An Efficient Hybrid Deep Learning Approach for Detecting Online Abusive Language
A new model combining BERT, CNN, and LSTM achieves near-perfect detection on a dataset of 350,000 online comments.
A team of researchers has published a new paper proposing a highly effective hybrid deep learning model for detecting abusive language online. The model, developed by Vuong M. Ngo, Cach N. Dang, Kien V. Nguyen, and Mark Roantree, strategically combines three powerful architectures: BERT for understanding semantic context, CNN for extracting local features, and LSTM for capturing sequential dependencies in text. This integrated approach is specifically designed to handle the complex tactics used by bad actors, such as coded phrases and evasive language, across platforms from YouTube comments to dark web forums.
The model's performance is particularly notable given the challenging, real-world dataset it was tested on. The researchers used a large collection of 349,834 text samples, with a significant class imbalance (a 1:3.5 ratio of abusive to non-abusive content) that mirrors the skewed distribution found in actual online environments. Despite this imbalance, the hybrid model demonstrated remarkable robustness, achieving scores of approximately 99% across critical evaluation metrics including Precision, Recall, Accuracy, F1-score, and AUC (Area Under the Curve). This indicates a very low rate of both false positives and false negatives.
The research addresses a pressing global issue, citing studies that show 65% of parents observe hostile online behavior and one-third of adolescents experience bullying in mobile gaming communities. By providing a tool that can automatically and accurately flag abusive content at scale—even when creators try to conceal their intent—this work offers a potential technological foundation for safer digital spaces.

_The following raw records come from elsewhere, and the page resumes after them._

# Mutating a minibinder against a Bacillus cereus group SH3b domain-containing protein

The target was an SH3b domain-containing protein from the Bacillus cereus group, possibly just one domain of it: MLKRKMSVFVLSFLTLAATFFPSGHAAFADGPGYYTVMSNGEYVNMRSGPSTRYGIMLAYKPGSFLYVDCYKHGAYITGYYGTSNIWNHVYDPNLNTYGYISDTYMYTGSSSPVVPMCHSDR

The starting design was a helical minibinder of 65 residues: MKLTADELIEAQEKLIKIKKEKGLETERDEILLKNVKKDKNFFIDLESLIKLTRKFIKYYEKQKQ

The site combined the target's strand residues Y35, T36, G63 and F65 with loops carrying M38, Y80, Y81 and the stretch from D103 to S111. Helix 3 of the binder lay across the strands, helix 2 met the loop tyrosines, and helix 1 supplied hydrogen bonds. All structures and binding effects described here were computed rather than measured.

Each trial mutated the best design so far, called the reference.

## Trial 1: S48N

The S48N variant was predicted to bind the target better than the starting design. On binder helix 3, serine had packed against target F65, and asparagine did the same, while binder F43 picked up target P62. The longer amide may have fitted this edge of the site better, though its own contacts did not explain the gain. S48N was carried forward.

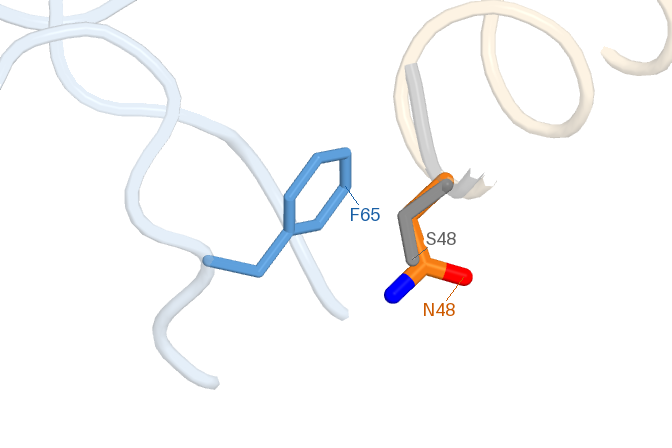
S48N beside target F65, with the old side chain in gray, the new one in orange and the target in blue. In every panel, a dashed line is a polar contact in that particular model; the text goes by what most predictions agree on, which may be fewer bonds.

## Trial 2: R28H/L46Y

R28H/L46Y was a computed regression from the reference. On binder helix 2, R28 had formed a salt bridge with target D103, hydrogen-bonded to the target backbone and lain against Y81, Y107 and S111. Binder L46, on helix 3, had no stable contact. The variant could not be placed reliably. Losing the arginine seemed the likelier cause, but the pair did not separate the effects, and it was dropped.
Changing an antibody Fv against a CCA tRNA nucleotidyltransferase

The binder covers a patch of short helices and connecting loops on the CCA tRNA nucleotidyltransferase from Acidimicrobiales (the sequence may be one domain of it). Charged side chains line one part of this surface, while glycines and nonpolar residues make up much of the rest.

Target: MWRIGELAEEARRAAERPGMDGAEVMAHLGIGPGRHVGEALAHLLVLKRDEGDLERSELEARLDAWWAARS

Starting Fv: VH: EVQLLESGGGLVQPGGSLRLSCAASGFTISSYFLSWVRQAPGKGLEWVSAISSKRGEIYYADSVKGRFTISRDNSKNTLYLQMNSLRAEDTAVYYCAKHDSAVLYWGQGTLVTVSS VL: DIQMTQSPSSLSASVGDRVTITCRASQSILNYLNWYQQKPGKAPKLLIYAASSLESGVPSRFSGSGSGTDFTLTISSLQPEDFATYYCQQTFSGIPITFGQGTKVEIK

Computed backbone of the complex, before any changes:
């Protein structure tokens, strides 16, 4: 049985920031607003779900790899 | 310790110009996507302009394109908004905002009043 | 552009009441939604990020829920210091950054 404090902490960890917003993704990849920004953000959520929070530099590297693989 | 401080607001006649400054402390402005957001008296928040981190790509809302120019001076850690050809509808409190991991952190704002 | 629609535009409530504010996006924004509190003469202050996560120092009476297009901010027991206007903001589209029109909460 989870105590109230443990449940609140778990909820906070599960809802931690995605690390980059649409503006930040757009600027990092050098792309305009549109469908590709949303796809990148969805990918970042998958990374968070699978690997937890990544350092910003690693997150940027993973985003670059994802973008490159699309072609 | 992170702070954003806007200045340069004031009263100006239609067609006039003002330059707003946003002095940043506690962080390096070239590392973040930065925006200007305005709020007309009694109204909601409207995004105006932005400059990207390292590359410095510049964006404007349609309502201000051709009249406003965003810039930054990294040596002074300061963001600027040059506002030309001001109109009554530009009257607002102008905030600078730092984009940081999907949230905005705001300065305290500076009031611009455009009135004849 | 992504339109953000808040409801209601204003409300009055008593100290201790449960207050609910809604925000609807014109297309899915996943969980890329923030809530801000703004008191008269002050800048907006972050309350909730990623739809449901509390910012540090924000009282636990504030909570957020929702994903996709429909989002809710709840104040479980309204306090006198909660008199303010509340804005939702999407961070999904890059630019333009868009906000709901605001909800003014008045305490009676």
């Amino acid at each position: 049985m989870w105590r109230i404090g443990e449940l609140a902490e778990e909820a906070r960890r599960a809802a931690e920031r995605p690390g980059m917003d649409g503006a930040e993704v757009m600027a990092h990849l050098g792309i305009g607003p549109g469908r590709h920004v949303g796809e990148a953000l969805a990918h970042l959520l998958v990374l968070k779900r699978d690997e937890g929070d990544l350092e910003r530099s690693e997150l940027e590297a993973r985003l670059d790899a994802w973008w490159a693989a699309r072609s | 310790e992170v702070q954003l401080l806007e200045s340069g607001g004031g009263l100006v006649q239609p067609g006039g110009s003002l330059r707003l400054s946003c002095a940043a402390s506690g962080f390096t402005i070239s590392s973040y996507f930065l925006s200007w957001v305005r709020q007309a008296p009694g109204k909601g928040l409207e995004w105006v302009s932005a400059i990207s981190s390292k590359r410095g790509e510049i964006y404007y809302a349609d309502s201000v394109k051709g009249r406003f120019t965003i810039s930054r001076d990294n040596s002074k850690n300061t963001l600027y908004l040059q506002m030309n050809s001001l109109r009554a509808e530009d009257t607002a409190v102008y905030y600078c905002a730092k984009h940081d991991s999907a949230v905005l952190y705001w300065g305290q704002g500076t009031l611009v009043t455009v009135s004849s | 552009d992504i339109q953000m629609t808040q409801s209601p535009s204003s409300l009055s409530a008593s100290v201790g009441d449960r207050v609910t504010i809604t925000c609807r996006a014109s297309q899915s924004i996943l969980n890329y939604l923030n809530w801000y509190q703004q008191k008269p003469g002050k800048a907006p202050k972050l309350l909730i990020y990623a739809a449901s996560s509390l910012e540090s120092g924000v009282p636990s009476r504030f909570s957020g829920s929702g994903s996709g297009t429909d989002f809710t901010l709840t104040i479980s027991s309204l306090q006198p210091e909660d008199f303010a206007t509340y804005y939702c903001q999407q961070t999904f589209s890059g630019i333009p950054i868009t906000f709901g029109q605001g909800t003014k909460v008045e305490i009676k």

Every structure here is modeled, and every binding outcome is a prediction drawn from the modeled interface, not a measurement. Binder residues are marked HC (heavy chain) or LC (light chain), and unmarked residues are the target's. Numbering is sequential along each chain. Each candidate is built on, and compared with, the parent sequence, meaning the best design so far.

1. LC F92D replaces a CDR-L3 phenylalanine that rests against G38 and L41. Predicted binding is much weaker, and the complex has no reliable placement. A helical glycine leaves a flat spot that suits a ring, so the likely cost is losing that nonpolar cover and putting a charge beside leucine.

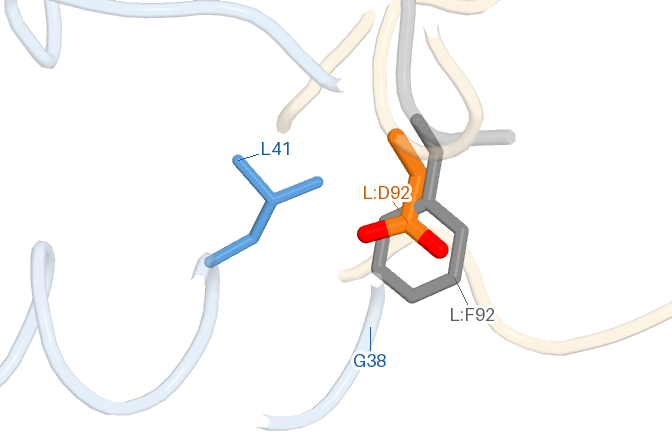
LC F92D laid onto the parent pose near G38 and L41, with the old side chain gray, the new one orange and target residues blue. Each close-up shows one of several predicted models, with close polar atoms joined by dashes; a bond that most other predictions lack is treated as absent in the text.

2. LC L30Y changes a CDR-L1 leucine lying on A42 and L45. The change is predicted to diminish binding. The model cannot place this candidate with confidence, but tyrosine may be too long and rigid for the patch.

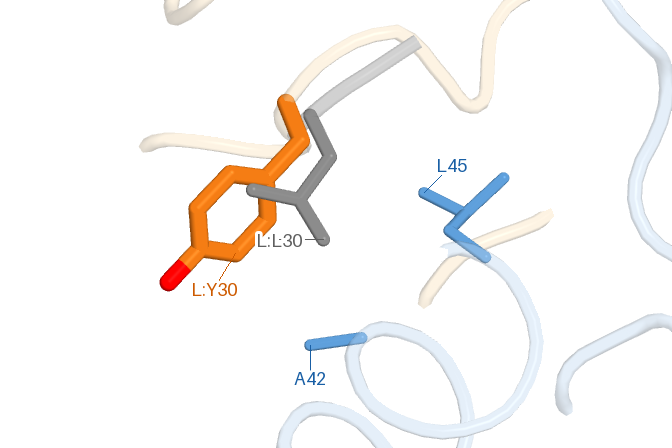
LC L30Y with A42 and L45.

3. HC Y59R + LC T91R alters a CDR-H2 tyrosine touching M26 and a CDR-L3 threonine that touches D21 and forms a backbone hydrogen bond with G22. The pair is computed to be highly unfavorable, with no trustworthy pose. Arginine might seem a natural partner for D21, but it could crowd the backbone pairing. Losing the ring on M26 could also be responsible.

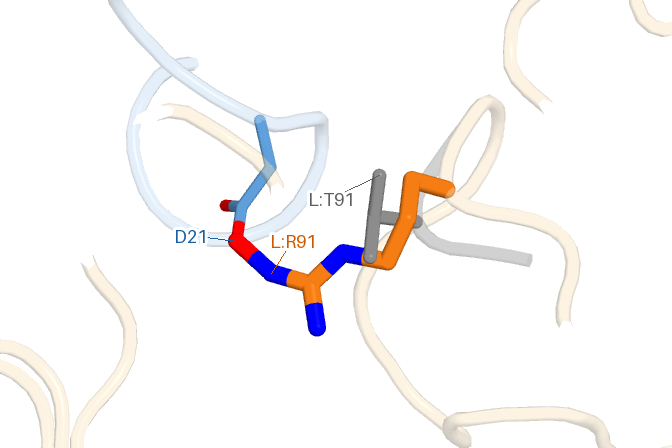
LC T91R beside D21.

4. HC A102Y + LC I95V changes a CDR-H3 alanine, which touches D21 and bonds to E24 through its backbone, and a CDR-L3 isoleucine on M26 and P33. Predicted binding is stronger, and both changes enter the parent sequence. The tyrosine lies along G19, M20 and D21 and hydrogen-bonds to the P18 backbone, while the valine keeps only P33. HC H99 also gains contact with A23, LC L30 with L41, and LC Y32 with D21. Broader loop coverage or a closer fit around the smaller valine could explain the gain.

The paper, titled 'An Efficient Hybrid Deep Learning Approach for Detecting Online Abusive Language,' is available on arXiv under the identifier arXiv:2603.09984.
- Hybrid architecture combines BERT, CNN, and LSTM to capture semantic, contextual, and sequential text patterns for robust detection.
- Achieved ~99% accuracy on a large, imbalanced real-world dataset of nearly 350,000 samples from platforms like YouTube and dark web forums.
- Specifically designed to detect evasive abusive language, including coded phrases, which standard models often miss.
Why It Matters
Provides a highly accurate, automated tool for platforms to combat harassment and hate speech at scale, creating safer online environments.